Phagocytosis of S. aureus bioparticles

Figure 3. Time course of phagocytosis at several bioparticle densities for each activation state, M0, M1 and M2

Fluorescence increased with time as microglia engulfed the pHrodo®-labelled bioparticles; Uptake of bioparticles was concentration-dependent, where fluorescence increased more at higher bioparticle density (figure 3); Phagocytosis was activation state-dependent. M1 polarised cells phagocytosed less than M2 or non-activated cells (figure 4).

Figure 4. Effect of activation state on bioparticle uptake. Endpoint fluorescence is plotted for each density in M0, M1 and M2

Inhibition of Phagocytosis and Efferocytosis using Cytochalasin D

Through titration of Cytochalasin D, inhibition response curves can be accurately plotted to determine IC50 values.

During phagocytosis, microglia polarized to the M2 state are the most easily inhibited (pIC50=-6.2M), whereas the dose requirement to inhibit M1 microglia is much higher (pIC50=-5.6M).

During efferocytosis, M2 microglia are less easily inhibited than M1.


The M1 state is known to be associated with inflammation and clearance of pathogenic material by phagocytosis. While M1-activated cells engulf target material to a lesser extent than M2 and non-activated cells, phagocytosis is more difficult to inhibit, which may reflect a greater commitment to phagocytosis in the M1 phenotype.

The M2 state is associated with homeostasis and clearance of apoptotic neurons and debris by efferocytosis.
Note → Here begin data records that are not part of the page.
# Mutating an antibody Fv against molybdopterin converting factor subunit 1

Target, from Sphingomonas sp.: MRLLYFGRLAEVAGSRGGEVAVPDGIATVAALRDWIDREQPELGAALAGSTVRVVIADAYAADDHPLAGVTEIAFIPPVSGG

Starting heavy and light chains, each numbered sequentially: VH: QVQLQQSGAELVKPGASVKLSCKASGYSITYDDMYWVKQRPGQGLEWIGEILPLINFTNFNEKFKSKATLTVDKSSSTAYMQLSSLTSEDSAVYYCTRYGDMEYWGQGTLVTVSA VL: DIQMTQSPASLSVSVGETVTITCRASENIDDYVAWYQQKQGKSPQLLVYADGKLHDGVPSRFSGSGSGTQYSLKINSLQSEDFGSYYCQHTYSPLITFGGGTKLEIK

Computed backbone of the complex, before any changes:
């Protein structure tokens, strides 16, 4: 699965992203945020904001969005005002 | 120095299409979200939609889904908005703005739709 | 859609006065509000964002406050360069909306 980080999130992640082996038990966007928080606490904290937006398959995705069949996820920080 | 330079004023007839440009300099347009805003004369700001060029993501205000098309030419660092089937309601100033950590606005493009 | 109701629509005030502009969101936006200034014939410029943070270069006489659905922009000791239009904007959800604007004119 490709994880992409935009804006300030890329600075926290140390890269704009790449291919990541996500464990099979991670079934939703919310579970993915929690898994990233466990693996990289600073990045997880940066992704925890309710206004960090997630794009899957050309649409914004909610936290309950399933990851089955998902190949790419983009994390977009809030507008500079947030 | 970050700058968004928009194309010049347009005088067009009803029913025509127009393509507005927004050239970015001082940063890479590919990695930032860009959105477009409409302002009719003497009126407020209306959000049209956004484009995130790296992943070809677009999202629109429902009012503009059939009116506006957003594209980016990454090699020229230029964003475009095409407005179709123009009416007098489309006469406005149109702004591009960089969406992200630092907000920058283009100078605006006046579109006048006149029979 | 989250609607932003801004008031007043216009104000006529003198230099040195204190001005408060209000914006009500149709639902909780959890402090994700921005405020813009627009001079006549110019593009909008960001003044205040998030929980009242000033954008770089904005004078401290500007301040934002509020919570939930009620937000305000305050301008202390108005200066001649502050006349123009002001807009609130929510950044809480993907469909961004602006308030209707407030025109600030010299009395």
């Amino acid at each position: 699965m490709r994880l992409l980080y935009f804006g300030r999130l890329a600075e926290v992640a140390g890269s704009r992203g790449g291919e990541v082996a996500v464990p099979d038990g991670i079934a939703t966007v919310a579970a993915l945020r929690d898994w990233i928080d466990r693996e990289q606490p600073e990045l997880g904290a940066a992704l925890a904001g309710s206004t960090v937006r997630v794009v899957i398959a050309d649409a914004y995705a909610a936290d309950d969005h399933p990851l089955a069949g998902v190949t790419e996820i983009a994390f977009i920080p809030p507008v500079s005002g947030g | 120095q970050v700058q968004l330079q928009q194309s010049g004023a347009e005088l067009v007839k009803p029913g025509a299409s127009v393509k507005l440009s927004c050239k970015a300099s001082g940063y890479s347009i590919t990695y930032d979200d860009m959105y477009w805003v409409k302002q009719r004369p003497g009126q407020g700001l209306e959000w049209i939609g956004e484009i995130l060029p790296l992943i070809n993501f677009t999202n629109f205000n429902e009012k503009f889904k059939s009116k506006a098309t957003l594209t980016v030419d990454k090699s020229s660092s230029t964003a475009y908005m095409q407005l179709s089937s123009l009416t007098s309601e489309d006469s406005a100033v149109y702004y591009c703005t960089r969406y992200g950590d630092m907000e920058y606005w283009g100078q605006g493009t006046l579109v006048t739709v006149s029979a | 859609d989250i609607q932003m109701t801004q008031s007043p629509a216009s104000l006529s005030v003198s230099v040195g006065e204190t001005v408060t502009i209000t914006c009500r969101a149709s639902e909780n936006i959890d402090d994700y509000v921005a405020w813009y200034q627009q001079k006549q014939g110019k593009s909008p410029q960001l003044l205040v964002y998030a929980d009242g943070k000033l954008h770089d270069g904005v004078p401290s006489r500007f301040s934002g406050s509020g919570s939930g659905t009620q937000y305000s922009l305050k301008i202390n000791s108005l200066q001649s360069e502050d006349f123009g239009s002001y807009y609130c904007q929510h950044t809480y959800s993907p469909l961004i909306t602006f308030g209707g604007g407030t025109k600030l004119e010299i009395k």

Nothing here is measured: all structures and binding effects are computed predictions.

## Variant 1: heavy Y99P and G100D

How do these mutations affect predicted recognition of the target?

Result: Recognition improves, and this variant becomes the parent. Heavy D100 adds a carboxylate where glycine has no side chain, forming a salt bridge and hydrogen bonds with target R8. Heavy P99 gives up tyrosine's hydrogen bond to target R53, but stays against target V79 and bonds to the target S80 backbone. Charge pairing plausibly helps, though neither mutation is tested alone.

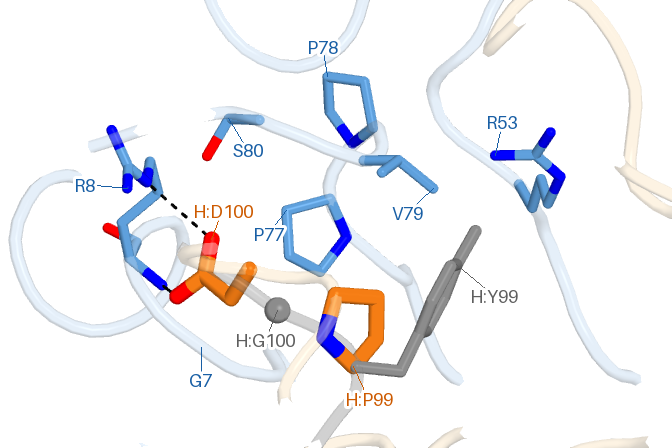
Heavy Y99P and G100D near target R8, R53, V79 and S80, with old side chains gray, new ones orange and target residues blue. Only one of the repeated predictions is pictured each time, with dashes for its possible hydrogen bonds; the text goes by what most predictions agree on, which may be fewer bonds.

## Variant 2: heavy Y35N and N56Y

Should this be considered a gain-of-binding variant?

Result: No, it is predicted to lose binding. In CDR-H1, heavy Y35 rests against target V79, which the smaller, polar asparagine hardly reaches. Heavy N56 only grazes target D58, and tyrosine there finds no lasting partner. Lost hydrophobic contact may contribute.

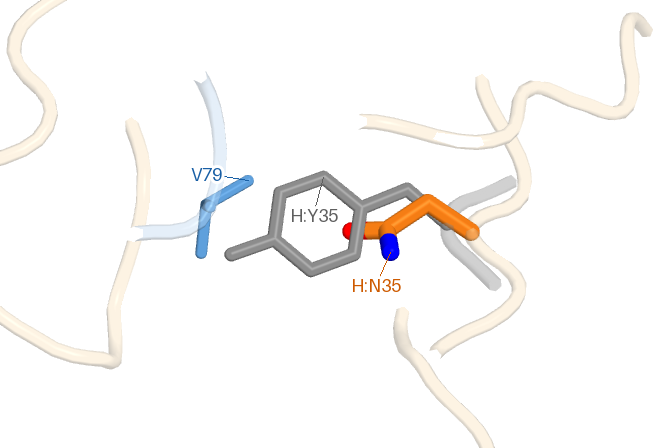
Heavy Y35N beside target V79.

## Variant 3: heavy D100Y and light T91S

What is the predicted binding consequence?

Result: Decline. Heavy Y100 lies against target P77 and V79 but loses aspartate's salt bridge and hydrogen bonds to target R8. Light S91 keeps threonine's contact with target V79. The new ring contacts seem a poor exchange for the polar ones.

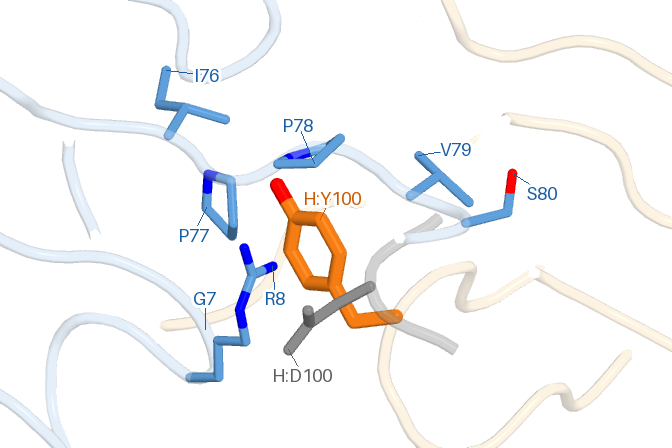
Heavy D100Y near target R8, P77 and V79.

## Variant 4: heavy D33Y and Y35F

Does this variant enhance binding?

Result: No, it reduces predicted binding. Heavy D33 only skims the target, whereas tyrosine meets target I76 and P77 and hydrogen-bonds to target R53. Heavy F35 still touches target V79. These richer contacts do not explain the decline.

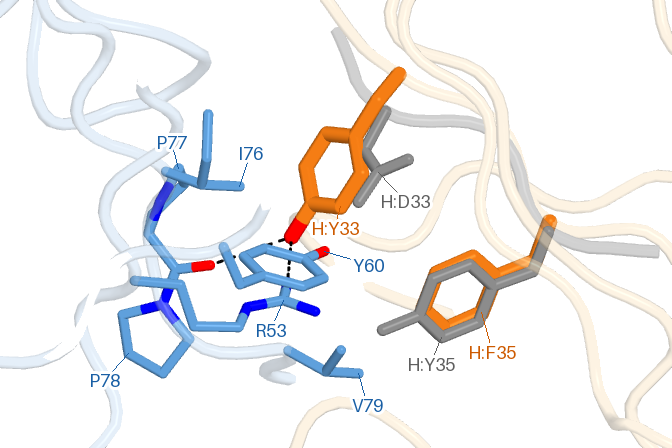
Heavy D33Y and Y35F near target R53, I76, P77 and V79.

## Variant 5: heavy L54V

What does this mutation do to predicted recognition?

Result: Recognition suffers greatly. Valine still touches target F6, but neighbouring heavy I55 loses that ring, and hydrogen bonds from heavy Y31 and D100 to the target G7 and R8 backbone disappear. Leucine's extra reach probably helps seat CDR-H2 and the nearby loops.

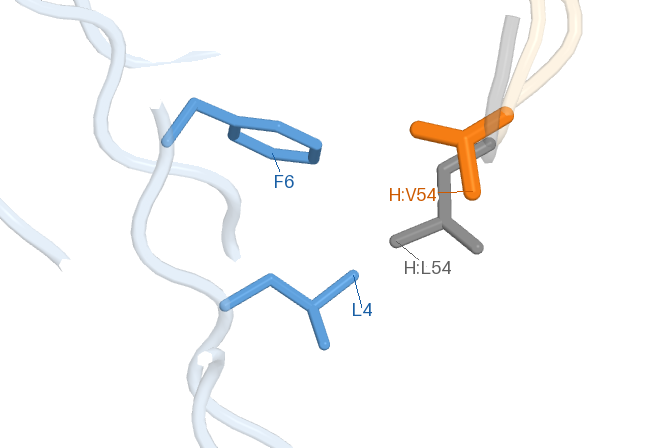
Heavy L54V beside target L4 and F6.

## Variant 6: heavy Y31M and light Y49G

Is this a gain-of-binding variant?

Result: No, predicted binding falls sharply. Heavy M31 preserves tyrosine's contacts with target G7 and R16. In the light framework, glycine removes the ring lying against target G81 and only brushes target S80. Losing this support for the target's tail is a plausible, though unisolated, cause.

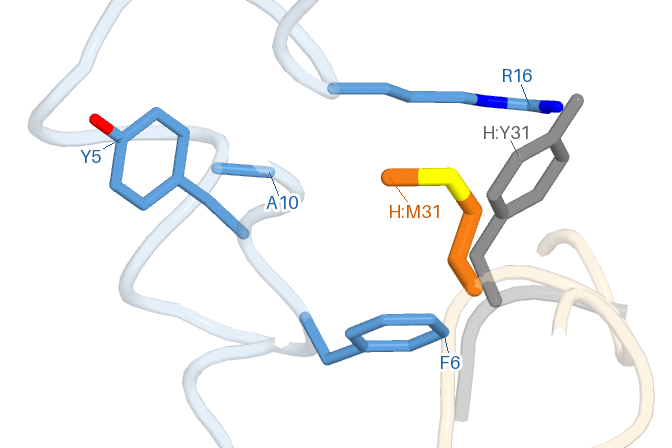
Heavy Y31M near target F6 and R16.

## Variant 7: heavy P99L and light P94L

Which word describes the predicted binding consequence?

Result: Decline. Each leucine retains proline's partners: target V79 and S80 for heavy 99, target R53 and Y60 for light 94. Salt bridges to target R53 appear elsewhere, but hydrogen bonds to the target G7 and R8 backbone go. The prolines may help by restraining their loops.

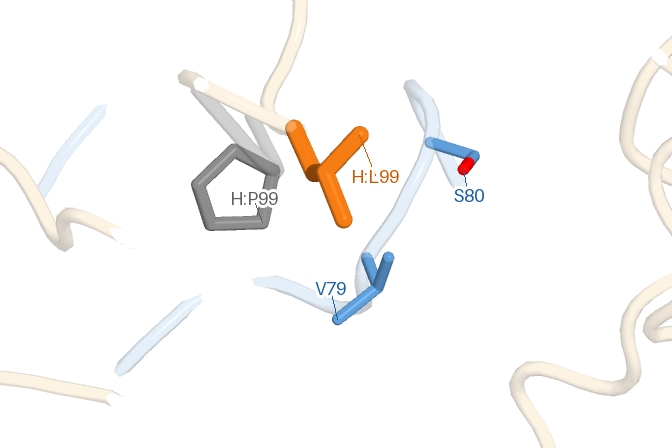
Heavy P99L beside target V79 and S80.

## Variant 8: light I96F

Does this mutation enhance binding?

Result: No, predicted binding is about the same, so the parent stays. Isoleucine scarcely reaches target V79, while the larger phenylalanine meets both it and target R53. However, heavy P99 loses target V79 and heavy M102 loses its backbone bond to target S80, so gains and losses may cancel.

Equally, as efferocytosis was the most challenging to inhibit in M2-polarized microglia, this may reflect a bias toward efferocytosis in the M2 phenotype.

The low degree of variability displayed between technical replicates over multiple densities of target material strongly indicates Axol’s hiPSC-microglia to be suited to high-throughput screens and assay formats.